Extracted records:
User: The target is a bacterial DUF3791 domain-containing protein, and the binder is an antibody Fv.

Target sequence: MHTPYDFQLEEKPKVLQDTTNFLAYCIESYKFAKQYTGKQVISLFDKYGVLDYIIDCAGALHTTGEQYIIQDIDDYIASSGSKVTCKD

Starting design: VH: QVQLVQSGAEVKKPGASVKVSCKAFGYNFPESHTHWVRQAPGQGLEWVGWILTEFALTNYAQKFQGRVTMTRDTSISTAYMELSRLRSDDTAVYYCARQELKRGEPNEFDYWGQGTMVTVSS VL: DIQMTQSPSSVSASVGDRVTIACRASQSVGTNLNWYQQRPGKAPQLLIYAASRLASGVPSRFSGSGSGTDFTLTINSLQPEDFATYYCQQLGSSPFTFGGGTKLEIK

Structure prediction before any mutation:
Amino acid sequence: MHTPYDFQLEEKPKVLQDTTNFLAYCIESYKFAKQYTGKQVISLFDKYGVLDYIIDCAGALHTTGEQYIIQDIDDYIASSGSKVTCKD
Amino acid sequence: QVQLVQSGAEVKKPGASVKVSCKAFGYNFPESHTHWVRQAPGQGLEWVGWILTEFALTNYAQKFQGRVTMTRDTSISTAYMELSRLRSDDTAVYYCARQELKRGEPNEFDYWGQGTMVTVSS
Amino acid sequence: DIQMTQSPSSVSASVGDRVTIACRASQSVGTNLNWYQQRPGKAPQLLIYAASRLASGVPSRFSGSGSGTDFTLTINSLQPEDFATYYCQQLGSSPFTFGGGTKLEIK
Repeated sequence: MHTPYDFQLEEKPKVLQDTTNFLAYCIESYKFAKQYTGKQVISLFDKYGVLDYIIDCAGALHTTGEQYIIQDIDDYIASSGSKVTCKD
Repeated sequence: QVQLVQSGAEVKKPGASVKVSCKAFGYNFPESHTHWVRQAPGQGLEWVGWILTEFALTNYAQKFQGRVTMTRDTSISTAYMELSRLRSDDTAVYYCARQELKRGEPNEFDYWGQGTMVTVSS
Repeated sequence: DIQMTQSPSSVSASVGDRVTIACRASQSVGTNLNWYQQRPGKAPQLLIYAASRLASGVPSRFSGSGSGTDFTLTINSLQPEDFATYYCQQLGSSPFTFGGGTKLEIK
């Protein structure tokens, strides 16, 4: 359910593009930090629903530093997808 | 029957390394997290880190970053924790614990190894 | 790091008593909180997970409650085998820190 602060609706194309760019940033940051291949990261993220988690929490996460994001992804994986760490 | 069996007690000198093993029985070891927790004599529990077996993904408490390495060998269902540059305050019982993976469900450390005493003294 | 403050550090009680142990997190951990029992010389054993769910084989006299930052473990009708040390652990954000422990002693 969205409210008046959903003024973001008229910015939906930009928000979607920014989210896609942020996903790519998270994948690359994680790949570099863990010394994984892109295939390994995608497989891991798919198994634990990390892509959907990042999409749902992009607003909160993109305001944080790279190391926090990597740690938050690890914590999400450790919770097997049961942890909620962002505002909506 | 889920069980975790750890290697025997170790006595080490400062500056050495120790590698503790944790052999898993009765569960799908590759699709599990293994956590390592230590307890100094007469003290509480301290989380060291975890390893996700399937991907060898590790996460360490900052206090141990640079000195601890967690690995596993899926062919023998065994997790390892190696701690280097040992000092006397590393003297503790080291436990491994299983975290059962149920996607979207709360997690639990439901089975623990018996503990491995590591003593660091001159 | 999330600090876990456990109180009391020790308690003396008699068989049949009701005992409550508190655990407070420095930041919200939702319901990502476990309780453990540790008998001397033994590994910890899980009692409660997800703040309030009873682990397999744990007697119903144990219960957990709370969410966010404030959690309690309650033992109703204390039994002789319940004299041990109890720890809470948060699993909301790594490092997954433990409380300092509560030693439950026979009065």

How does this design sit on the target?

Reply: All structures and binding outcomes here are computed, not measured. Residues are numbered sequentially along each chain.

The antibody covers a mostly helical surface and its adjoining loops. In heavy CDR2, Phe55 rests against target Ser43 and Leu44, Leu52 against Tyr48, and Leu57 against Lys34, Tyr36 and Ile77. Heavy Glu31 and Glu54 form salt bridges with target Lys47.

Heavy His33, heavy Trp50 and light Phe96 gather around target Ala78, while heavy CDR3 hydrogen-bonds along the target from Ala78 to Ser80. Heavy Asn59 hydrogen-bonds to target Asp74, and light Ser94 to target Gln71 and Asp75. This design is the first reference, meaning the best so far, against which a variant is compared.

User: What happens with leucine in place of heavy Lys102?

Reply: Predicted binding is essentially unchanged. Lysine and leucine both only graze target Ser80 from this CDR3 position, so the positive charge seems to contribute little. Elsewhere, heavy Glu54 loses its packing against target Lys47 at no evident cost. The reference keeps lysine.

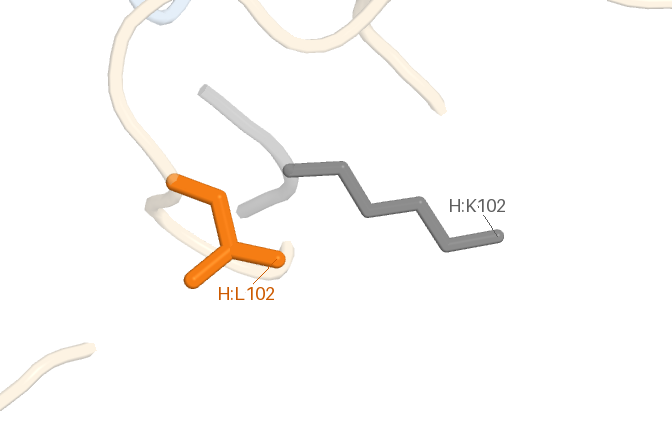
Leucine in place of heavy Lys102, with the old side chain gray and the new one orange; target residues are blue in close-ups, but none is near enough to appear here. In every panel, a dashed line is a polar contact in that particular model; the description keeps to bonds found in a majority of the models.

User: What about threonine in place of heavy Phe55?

What you should do
The entries above hold the needed span. Transcribe exactly the lines from the one with "How does this design sit on the target?" to the one with "User: What happens", both included.

Completed exercise
How does this design sit on the target?

Reply: All structures and binding outcomes here are computed, not measured. Residues are numbered sequentially along each chain.

The antibody covers a mostly helical surface and its adjoining loops. In heavy CDR2, Phe55 rests against target Ser43 and Leu44, Leu52 against Tyr48, and Leu57 against Lys34, Tyr36 and Ile77. Heavy Glu31 and Glu54 form salt bridges with target Lys47.

Heavy His33, heavy Trp50 and light Phe96 gather around target Ala78, while heavy CDR3 hydrogen-bonds along the target from Ala78 to Ser80. Heavy Asn59 hydrogen-bonds to target Asp74, and light Ser94 to target Gln71 and Asp75. This design is the first reference, meaning the best so far, against which a variant is compared.

User: What happens with leucine in place of heavy Lys102?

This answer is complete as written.